Before the system was implemented, ASHAs used to wait on average 191 days to receive payments, while women beneficiaries waited up to 58 days for their payments. A quarter of the beneficiaries also reported having to pay a “facilitation fee” to receive the funds.  

Since the system has been put in place, ASHAs now receive payments within 30 days, while women beneficiaries receive their payment within two days. The incidence “facilitation” payments, or bribes, also has significantly fallen.

Moving the payment system to an electronic platform has also reduced paperwork, which has freed health professionals to focus more on providing healthcare rather than on handling administrative tasks. The time to process payments has been cut to 2.5-9 hours per month. Before health officials used to spend up to 30% of their time – between 15 to 54 hours per month -- administering payments.

“We can utilize that time in monitoring, hospital and field work,” says Archana Kumari, health manager at a local health center in Bihar.

The new system started making payments in Bihar in April 2014. By June 2015, it had processed incentive payments to the value of 11 million Indian rupees. By 2016 project will save $36 million per year in “leakages” and operational costs, which is equivalent to 18% of Bihar’s health payment flows.

Automating payments has also yielded unexpected social and economic gains, such as giving women more independence. 

To receive payments, women had to get an Identification Card and open a bank account, which many didn’t have.  In rural Bihar, where most targeted recipients live, less than 20% of women have an account. Opening a transaction account to receive these benefits has given women more independence as well as access to other financial services, which can help them better manage and plan their lives.

“I recently received my ID, and Madhu [one of the ASHAs] will help me open a bank account,” says Sangeeta, a young mother who delivered her baby at a local health center. “Once my bank account is open, I’m going to save my money for my children’s education and medicine.”

As part of the project, 7,500 ASHAs have so far been trained on financial awareness. Also, 450 street plays were put on in 259 villages to raise financial awareness among program beneficiaries.
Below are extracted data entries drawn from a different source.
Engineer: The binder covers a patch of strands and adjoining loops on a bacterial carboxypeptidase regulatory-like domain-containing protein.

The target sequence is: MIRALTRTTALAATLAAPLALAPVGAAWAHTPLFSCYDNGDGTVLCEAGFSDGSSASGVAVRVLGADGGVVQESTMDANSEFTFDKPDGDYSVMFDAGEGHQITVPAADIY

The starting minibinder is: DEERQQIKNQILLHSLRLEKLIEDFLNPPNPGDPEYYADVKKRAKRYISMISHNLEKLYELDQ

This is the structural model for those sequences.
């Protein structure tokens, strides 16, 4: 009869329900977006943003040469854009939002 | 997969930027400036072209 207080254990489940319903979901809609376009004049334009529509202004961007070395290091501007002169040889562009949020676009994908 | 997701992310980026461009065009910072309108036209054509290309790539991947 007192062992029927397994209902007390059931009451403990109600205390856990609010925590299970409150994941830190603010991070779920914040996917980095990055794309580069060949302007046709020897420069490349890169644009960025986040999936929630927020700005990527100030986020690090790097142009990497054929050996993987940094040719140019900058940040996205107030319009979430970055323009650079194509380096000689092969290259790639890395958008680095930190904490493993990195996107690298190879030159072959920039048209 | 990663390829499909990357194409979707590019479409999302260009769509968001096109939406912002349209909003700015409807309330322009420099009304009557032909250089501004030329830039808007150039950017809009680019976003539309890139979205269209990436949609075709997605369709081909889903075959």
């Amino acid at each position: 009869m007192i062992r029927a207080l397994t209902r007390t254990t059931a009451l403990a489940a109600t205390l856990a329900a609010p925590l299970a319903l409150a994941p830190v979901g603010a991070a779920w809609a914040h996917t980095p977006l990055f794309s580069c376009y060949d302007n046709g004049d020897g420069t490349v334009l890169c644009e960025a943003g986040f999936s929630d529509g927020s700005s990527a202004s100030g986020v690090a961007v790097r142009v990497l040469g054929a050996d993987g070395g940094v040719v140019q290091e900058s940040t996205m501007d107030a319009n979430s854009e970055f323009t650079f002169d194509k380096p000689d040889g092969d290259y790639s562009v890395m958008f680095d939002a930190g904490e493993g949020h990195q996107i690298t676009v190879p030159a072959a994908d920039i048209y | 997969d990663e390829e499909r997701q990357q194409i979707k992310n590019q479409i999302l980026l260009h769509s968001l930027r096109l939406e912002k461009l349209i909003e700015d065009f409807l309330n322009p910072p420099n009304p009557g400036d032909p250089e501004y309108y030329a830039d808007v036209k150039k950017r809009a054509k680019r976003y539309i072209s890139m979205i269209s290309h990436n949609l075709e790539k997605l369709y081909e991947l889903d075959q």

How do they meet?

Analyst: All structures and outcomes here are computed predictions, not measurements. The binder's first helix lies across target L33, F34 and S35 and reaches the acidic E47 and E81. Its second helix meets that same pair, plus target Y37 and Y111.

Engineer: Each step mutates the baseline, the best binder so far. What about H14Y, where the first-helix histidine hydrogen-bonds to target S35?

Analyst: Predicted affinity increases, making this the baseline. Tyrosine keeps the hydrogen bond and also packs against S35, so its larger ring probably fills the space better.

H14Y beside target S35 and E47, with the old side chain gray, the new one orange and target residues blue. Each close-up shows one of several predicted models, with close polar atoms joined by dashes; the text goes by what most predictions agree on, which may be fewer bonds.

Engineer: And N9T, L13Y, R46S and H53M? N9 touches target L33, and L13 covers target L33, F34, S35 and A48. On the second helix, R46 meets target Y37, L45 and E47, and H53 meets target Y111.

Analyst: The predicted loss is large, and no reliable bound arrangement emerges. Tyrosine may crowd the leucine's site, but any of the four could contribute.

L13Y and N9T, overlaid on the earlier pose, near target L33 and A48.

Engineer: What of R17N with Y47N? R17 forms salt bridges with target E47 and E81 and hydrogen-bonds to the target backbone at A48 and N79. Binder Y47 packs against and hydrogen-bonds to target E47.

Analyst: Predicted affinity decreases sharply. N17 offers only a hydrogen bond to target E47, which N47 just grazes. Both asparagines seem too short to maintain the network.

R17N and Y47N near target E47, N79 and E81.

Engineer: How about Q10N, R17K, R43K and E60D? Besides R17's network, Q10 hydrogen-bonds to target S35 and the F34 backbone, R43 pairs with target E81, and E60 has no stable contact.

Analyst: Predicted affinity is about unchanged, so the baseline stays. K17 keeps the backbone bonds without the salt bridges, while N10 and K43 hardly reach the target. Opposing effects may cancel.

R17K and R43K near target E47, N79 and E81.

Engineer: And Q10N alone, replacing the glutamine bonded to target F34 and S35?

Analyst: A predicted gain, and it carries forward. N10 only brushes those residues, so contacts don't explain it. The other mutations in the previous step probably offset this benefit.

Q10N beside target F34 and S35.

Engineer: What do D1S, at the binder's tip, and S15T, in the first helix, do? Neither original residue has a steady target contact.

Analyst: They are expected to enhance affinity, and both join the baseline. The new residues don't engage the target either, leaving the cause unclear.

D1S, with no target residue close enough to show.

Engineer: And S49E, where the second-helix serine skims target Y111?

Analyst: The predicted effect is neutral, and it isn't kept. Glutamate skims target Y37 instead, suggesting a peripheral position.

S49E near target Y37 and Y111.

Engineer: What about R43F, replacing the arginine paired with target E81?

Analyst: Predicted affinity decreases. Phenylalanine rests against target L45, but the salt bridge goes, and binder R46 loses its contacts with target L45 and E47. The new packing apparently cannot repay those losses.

By 2016, all 88,000 ASHAs in the state would have received this training. The program is also training more than 2000 health officials on the new system; about a third of whom have never worked on a computer before.
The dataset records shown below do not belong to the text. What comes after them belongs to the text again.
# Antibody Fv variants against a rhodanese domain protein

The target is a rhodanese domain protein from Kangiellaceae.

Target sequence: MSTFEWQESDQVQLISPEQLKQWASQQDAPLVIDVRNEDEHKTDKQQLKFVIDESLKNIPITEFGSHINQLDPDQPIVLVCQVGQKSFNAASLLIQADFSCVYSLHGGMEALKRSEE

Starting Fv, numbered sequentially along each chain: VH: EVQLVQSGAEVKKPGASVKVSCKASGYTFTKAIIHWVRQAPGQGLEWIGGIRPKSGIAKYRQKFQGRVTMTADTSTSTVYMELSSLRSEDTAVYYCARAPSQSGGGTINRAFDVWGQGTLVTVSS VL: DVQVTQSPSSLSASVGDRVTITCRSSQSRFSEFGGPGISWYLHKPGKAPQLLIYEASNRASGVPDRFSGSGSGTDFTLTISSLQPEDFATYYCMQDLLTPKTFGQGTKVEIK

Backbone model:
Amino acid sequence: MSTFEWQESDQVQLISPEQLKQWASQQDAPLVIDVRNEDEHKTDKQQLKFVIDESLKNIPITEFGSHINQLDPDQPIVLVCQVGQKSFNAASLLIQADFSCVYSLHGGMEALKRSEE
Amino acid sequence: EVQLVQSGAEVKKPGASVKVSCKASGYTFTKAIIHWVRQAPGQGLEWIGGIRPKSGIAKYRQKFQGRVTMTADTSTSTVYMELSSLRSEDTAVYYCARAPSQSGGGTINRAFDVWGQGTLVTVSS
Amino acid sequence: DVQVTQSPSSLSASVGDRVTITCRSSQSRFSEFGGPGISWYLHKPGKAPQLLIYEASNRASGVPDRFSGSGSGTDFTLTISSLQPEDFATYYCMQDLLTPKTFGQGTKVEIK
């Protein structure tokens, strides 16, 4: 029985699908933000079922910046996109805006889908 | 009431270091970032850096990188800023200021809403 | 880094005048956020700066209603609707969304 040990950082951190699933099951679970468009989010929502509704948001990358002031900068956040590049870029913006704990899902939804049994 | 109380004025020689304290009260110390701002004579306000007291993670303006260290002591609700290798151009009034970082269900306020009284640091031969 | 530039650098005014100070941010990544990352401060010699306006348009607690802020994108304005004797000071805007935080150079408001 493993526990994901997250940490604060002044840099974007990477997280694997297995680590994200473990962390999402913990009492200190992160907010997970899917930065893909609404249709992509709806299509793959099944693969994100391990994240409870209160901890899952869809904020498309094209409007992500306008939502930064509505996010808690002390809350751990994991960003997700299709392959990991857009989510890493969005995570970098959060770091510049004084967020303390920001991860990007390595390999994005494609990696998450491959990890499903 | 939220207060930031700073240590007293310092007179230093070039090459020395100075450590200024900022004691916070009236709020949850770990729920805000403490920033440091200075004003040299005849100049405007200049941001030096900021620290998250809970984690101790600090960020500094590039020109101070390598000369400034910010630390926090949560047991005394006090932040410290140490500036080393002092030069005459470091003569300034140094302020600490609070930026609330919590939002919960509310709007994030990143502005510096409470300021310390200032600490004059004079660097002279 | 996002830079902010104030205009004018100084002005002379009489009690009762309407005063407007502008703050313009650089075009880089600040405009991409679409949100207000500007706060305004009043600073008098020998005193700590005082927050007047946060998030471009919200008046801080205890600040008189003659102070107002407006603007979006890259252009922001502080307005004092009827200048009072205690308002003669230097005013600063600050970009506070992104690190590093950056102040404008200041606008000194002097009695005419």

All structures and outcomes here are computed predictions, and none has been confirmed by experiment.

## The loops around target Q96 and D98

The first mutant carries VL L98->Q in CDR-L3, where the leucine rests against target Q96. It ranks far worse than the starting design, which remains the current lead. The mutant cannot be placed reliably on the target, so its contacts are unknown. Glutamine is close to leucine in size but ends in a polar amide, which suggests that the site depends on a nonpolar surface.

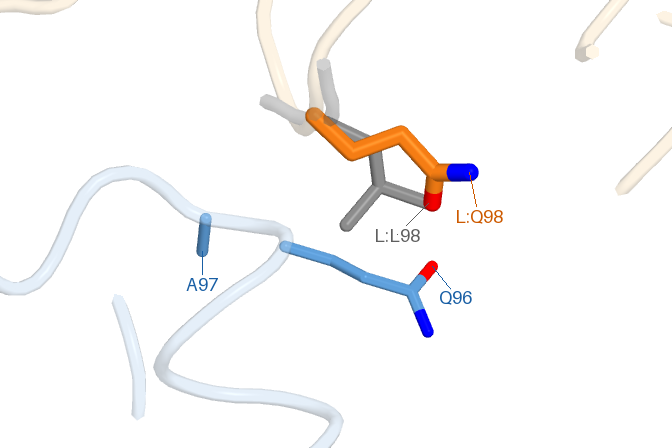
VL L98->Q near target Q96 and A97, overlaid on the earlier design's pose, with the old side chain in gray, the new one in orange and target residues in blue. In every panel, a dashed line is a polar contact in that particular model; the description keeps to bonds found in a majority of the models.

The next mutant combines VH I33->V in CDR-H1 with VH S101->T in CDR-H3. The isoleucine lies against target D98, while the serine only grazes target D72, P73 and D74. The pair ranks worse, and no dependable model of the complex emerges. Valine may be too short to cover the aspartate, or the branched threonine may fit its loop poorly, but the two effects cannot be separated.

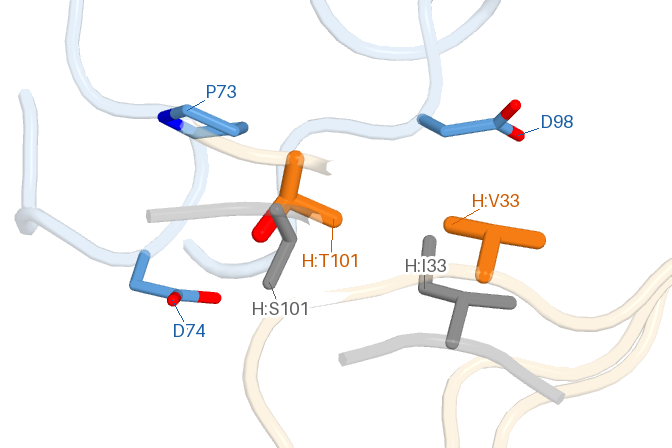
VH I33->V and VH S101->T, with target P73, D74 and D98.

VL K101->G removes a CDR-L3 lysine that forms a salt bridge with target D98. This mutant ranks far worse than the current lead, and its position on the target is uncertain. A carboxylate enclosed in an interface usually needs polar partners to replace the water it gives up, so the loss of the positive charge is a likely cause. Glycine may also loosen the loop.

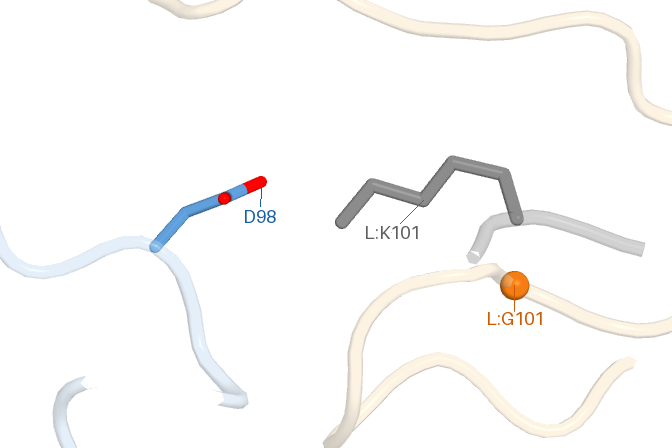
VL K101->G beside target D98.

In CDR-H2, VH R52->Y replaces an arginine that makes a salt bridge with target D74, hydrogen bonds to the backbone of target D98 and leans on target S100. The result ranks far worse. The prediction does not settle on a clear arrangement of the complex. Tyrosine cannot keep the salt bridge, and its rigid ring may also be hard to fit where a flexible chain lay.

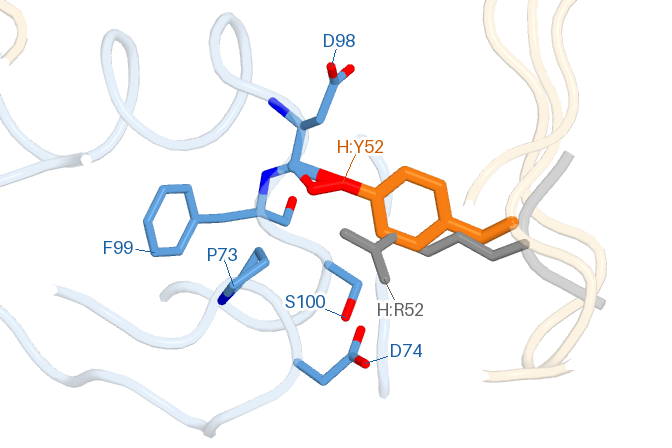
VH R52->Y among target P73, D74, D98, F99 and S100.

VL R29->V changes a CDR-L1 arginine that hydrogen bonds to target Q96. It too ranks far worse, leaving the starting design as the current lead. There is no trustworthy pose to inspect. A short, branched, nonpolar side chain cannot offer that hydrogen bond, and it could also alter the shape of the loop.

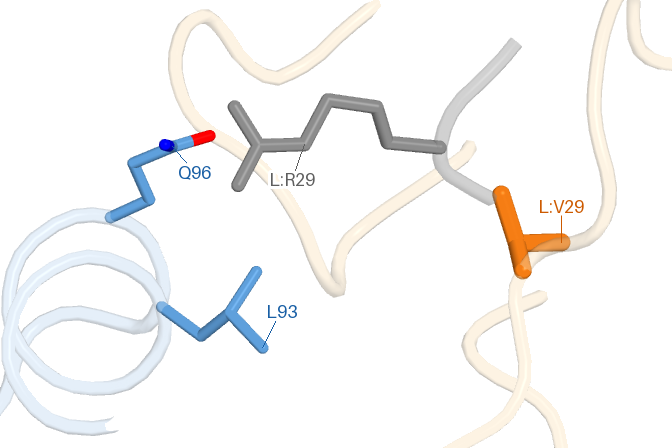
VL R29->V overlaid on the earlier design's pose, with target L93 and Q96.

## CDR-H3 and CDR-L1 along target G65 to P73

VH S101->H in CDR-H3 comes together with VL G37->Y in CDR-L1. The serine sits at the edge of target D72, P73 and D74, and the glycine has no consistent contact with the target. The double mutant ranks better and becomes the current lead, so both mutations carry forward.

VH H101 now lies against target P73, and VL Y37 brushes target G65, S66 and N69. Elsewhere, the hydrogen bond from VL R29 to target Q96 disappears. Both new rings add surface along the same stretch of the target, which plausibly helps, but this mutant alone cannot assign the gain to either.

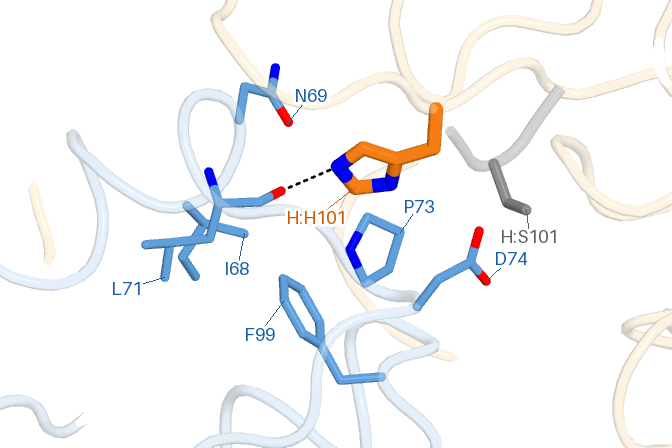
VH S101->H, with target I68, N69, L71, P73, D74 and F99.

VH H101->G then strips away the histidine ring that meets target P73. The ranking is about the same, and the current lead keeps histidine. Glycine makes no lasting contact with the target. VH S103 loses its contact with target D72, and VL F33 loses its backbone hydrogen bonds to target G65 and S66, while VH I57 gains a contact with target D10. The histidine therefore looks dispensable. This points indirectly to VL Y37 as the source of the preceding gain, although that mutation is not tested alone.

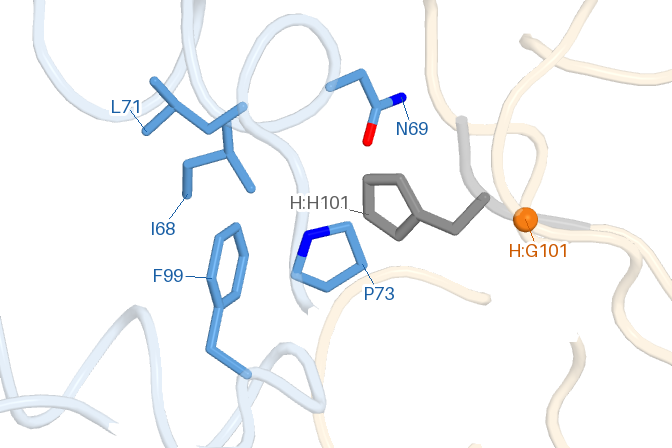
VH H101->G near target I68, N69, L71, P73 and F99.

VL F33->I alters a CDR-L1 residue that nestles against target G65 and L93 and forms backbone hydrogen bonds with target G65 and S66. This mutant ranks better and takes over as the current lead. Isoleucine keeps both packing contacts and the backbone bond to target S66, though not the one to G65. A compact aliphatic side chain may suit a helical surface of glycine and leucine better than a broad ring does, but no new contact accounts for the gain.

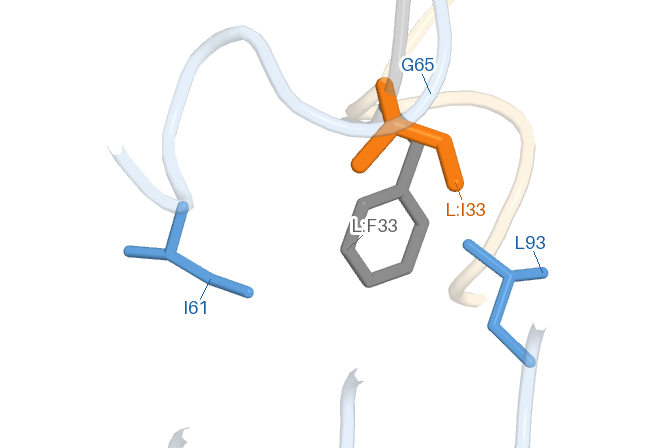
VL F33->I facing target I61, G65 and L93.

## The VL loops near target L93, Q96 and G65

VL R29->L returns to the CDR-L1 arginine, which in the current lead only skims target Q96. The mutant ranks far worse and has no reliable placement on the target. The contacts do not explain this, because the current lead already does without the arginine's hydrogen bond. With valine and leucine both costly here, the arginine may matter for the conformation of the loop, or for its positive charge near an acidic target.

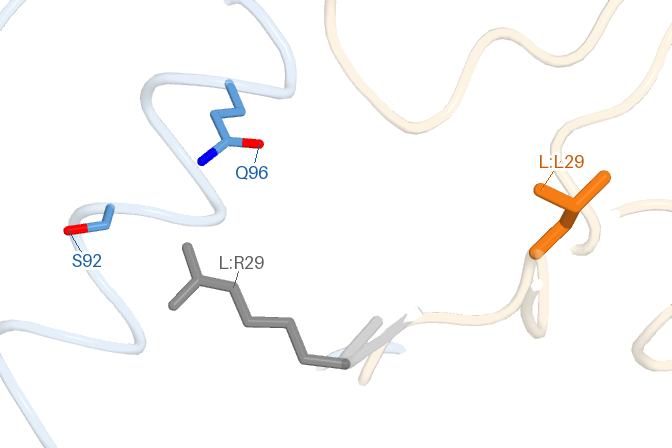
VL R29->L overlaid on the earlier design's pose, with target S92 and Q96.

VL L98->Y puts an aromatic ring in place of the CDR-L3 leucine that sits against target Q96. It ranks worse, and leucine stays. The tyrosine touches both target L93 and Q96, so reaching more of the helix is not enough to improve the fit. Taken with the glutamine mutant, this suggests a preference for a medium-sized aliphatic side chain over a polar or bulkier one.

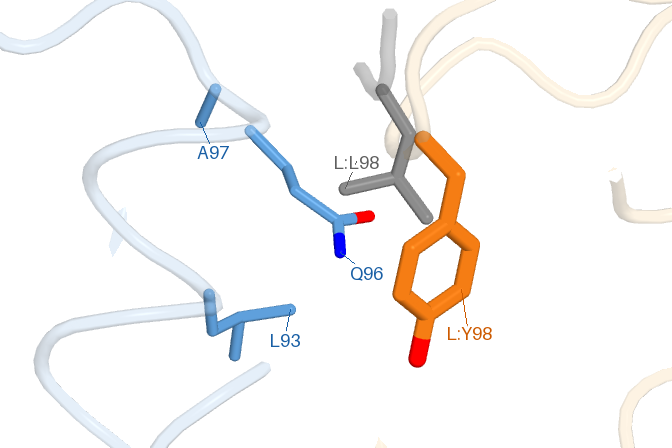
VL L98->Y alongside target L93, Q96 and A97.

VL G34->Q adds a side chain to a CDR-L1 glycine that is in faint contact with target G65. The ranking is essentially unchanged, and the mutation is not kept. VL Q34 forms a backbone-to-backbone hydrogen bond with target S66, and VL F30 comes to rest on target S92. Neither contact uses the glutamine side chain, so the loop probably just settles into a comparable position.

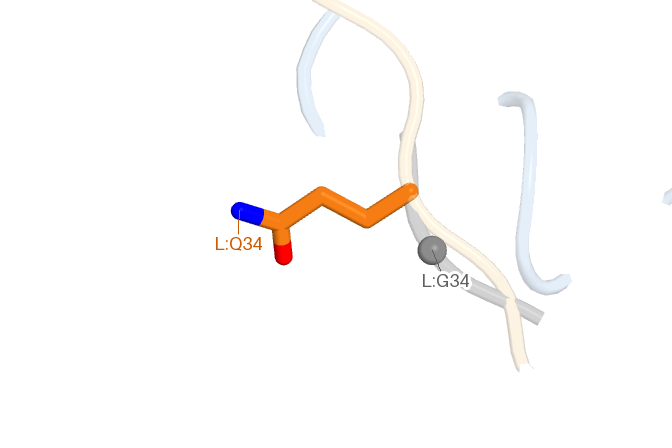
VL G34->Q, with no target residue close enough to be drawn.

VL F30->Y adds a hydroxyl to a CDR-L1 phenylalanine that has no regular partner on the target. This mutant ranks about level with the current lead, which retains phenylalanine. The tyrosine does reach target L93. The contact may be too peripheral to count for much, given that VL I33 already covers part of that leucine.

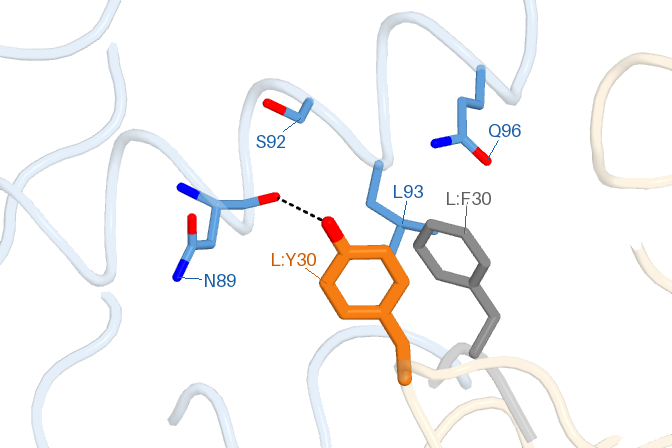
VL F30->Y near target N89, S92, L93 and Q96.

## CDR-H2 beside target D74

Financial access and financial inclusion are prominent in the new Sustainable Development Goals. Financial access and inclusion is critical for the achievement of seven of the 17 goals. The goals of achieving good health and gender equality are among them.

Financial inclusion is also high on the national development agenda considering some 53% of India’s  population is excluded from the formal and regulated financial system. India is also among the 25 priority countries included in the World Bank Group’s universal financial access initiative, whose goal is to enable all adults worldwide to have access to a transaction account by 2020.

The government of Bihar is planning to expand this health payment process across the entire state by 2016. The payment process will soon be adapted for use in Uttar Pradesh, another Indian state, where the state-wide coverage anticipated by 2019. By then, the will be processing payments worth $500 million annually and reaching 6 million beneficiaries and ASHAs in Bihar and Uttar Pradesh.